岑玙这次没有播微信语音,直接打来了电话。
她想,可能是他那边网络太差了。
接通电话,听到电话那头岑玙喊她名字——
“溪音,溪音......听得见吗?”
他的声音呲啦呲啦的,溪音这头贴着耳朵,还能听见他那边的风声。
“我听得见。你这是在哪儿?”
岑玙看了看四周,小土坡,几米远还有个孩子八卦地看着他。
他抬头看见了满天的星星。
他说:“一个抬头就能看见星星的地方。”
溪音本能顺从着这句话抬头,今晚夜空太美,星星从天的这边挂到另一边。
“我也能看见。
“我在湖边,这边夜景很美。”
岑玙站在小山头上,“我在山坡上,这边...也不错,很原生态。”
“怪不得能听见风。”溪音说着,手肘撑在栏杆上,“在那边待几天?你爷爷奶奶身体都还不错吧?”
“大约得三四天。
“还不错,老人身子骨难免有点小毛病,已经算硬朗了。”
溪音在这头听着他的声音,呼吸着湖边还算清新的空气。
她想起了过世的姥爷和爷爷,跟着他附和:“那真好。”
今晚上星星那么亮,会不会有一颗是他们?
这种小时候大人哄骗小孩子的说法,溪音长大了才希望这是真的。可悲哀的是,小时候她信以为真的东西,长大了知道这是假的了,事实反而残酷起来。
溪音在听筒中听到他问:“心情不好?”
溪音回答:
“也没有,还好。
“小时候,我遇到什么总会想要个答案,我喜欢问为什么,我妈被我问烦了就说我你是十万个为什么吗!我还会点头说是啊。
“后来知道很多事情没有答案,我就不问了。”
岑玙听着,说道:
“很少听你说起小时候的事情。
“不对,有经常听起你小时候的趣事,好像你读书之后这段故事,对我而言是缺失的。”
溪音:“其实都差不多啊,小时候,和爸爸妈妈玩儿;读书了,和同学玩儿,听老师的话。你在实验中学读小学和初中的时候,我也在另一所不算特别远的学校读小学,读初中。
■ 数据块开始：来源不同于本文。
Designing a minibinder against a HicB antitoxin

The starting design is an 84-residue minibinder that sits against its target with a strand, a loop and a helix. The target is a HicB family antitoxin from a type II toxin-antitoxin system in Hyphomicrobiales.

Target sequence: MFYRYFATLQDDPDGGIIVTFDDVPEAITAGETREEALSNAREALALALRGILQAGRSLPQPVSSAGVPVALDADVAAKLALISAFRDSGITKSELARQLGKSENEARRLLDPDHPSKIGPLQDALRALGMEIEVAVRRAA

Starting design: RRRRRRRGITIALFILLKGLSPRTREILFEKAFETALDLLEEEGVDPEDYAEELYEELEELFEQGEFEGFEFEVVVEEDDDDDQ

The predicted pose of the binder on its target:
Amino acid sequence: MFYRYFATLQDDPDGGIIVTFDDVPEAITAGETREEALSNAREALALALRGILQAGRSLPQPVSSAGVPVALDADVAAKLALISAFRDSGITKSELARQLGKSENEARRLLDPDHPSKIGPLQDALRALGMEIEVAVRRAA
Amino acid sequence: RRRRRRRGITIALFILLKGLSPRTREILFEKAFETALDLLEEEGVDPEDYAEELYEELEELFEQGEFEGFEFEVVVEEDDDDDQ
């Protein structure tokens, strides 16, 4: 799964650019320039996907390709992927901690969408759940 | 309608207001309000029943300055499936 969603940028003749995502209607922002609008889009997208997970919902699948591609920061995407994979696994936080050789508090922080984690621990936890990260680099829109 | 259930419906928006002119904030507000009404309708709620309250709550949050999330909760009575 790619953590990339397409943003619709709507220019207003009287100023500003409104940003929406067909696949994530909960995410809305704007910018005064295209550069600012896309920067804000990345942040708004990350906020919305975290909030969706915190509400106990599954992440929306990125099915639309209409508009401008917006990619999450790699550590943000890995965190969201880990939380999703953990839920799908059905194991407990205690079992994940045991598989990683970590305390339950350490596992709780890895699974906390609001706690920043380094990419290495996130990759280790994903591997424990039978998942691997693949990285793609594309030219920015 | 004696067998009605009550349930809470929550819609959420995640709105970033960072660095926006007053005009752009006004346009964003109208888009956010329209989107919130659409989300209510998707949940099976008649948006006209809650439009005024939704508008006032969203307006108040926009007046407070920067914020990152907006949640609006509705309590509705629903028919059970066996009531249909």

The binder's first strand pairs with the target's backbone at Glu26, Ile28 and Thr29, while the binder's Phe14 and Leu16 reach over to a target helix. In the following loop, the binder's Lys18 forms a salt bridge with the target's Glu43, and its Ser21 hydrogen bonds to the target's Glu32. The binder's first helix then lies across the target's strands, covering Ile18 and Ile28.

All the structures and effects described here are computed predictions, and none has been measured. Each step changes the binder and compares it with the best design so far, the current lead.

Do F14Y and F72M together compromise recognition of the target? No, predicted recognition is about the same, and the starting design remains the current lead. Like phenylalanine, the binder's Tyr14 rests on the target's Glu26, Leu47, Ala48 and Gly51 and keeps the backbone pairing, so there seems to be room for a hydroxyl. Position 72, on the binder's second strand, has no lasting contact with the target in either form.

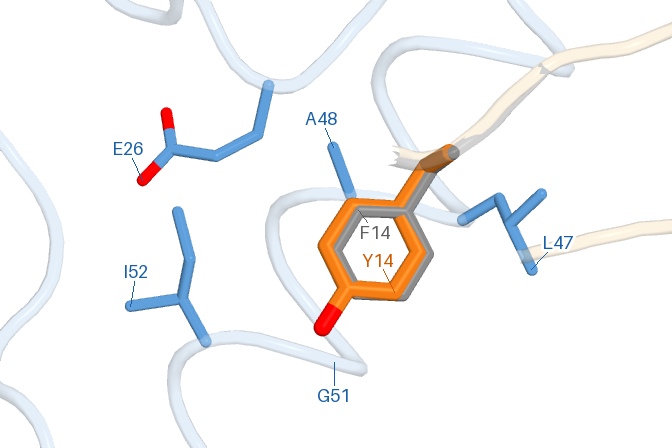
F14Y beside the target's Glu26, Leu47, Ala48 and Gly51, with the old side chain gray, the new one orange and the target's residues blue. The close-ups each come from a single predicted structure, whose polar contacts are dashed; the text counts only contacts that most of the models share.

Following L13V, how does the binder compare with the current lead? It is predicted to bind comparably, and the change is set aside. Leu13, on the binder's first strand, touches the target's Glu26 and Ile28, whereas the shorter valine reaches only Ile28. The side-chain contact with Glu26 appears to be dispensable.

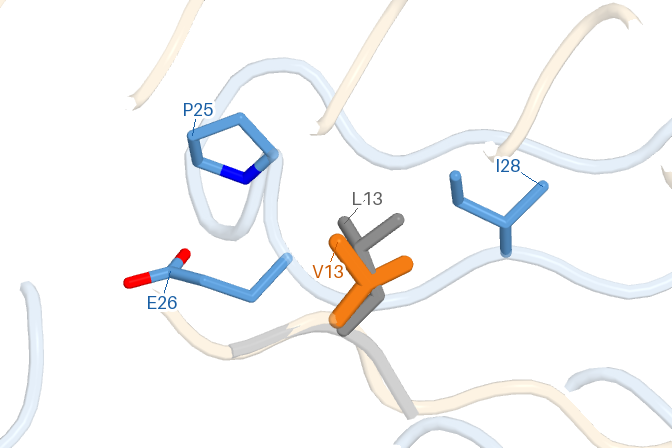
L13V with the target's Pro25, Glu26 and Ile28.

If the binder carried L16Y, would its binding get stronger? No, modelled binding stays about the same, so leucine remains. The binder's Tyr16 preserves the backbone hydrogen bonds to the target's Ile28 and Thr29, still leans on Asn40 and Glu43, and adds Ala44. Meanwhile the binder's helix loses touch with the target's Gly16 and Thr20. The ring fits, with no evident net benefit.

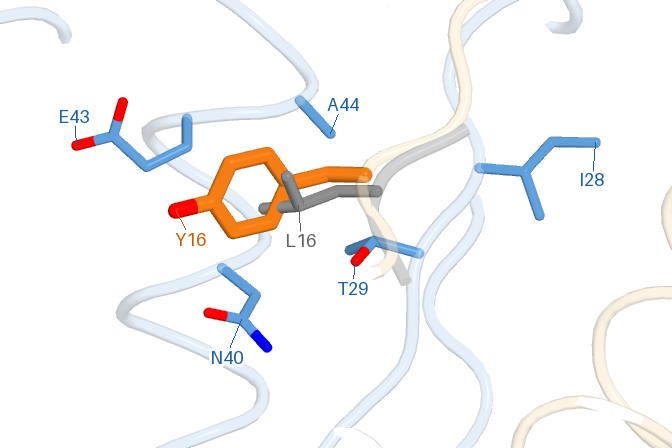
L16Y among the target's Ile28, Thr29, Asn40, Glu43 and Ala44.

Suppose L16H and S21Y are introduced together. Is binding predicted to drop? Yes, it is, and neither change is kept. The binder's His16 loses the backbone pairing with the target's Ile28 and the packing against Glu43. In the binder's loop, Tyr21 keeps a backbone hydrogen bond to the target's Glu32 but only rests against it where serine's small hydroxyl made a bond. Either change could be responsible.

“我上学的路上会经过一片麦田,冬天麦子快成熟的时候,风一吹,小麦就在田野里哗啦啦地摇,形成一片片的麦浪。
“等以后有时间,也想带你去看看。”
岑玙换了一只手举着手机,脑子里想象出了溪音描绘的场景,很美。
那时她是一个人背着小书包上下学吗?听起来像是步行,不知道离家远不远。
“听起来很有意思。
“那我们小溪音要走多久呢?老师待你好不好。”
“二十分钟左右吧,我离得算是非常近的。
“老师们很喜欢我,我读书时候在老师面前乖巧,成绩也好。那时候老师总会让学生帮忙看作业或者改卷子,一定会喊我。我失去好多个午休,但当时很开心。”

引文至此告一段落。